START Entries shown

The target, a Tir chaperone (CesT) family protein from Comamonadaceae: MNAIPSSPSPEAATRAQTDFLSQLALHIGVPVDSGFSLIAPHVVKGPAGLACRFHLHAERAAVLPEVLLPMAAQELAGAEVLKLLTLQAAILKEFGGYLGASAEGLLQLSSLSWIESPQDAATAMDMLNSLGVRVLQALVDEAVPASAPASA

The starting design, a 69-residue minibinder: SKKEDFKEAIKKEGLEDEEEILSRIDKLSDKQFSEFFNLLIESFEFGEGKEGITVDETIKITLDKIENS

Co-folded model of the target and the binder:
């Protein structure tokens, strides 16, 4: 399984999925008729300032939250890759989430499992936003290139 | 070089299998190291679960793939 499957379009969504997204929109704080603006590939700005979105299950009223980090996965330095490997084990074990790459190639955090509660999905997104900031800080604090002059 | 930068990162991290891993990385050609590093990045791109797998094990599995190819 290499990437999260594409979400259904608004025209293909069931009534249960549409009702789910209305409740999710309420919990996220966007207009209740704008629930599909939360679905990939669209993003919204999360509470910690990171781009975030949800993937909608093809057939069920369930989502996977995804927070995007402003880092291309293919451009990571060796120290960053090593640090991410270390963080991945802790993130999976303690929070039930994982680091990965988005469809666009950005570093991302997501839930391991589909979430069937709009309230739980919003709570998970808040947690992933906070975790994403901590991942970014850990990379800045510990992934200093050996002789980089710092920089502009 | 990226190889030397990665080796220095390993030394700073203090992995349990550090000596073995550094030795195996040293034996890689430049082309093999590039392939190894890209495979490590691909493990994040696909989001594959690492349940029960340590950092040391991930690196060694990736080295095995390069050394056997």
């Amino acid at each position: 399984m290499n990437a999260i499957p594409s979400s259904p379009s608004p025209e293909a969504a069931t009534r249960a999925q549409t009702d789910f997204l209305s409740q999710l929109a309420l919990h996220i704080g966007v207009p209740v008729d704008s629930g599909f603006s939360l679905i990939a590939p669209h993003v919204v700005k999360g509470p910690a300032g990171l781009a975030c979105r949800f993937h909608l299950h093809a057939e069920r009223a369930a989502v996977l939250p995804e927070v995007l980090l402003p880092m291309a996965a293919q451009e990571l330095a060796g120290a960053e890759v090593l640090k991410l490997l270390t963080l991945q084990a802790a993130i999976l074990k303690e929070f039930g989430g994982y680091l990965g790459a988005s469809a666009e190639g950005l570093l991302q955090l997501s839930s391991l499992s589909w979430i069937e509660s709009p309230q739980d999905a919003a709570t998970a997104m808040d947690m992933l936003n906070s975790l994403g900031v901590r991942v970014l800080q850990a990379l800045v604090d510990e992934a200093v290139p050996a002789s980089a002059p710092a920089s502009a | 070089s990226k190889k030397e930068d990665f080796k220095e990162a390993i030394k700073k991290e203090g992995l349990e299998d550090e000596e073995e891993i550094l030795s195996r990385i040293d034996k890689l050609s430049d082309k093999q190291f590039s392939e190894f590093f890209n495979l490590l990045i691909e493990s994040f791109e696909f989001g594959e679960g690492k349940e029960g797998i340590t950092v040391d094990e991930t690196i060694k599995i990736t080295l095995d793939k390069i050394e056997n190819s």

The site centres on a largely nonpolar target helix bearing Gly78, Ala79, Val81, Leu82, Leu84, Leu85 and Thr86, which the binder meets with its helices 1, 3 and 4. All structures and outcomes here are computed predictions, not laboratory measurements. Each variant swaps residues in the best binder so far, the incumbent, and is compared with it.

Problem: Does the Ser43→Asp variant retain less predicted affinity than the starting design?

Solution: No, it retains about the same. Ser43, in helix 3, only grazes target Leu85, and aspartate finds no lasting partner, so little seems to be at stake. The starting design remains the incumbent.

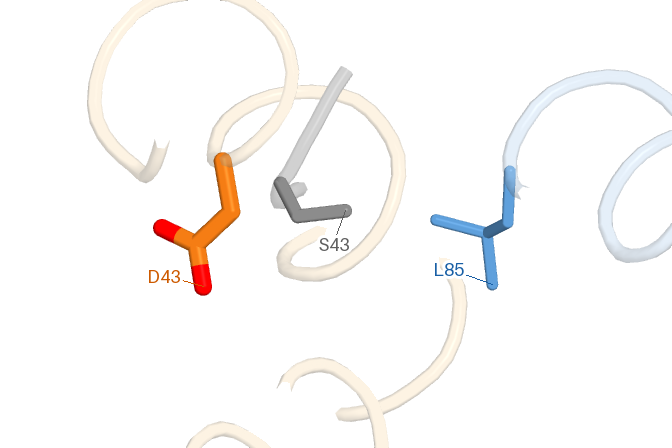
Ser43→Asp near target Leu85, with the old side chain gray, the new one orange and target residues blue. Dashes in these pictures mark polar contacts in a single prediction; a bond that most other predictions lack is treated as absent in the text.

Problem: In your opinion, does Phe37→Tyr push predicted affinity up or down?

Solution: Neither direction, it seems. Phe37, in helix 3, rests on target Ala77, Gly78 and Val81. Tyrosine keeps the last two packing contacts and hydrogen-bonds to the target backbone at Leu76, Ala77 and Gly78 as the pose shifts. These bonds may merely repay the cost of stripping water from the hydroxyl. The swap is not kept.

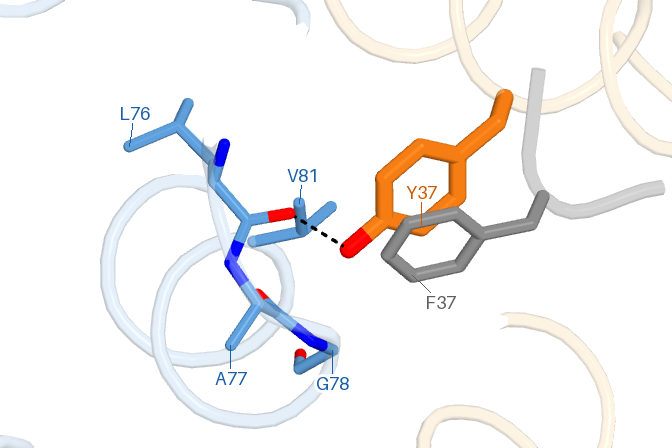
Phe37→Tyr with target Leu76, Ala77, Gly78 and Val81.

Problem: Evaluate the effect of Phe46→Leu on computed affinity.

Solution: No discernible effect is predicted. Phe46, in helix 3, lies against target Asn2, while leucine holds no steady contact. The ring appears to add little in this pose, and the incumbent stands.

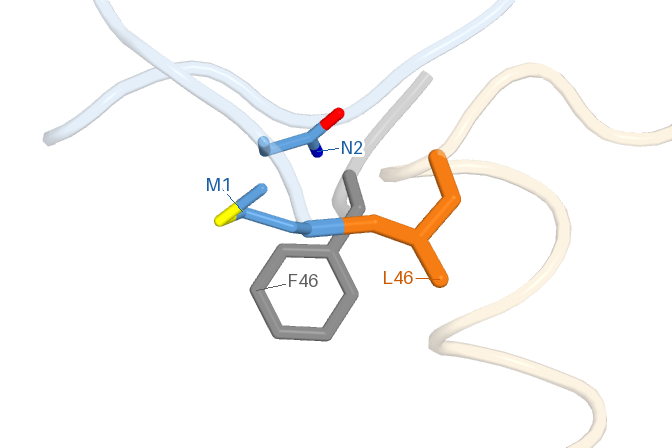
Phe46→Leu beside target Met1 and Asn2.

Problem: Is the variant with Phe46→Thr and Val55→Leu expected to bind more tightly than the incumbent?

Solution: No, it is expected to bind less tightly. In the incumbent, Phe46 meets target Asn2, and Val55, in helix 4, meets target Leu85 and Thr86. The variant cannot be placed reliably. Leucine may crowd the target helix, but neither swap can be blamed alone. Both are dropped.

END Entries shown

Work item.
Each line from the first line of the listing through the line containing "Co-folded model of" must be set down exactly; no other line belongs in the answer.

Result below.
The target, a Tir chaperone (CesT) family protein from Comamonadaceae: MNAIPSSPSPEAATRAQTDFLSQLALHIGVPVDSGFSLIAPHVVKGPAGLACRFHLHAERAAVLPEVLLPMAAQELAGAEVLKLLTLQAAILKEFGGYLGASAEGLLQLSSLSWIESPQDAATAMDMLNSLGVRVLQALVDEAVPASAPASA

The starting design, a 69-residue minibinder: SKKEDFKEAIKKEGLEDEEEILSRIDKLSDKQFSEFFNLLIESFEFGEGKEGITVDETIKITLDKIENS

Co-folded model of the target and the binder:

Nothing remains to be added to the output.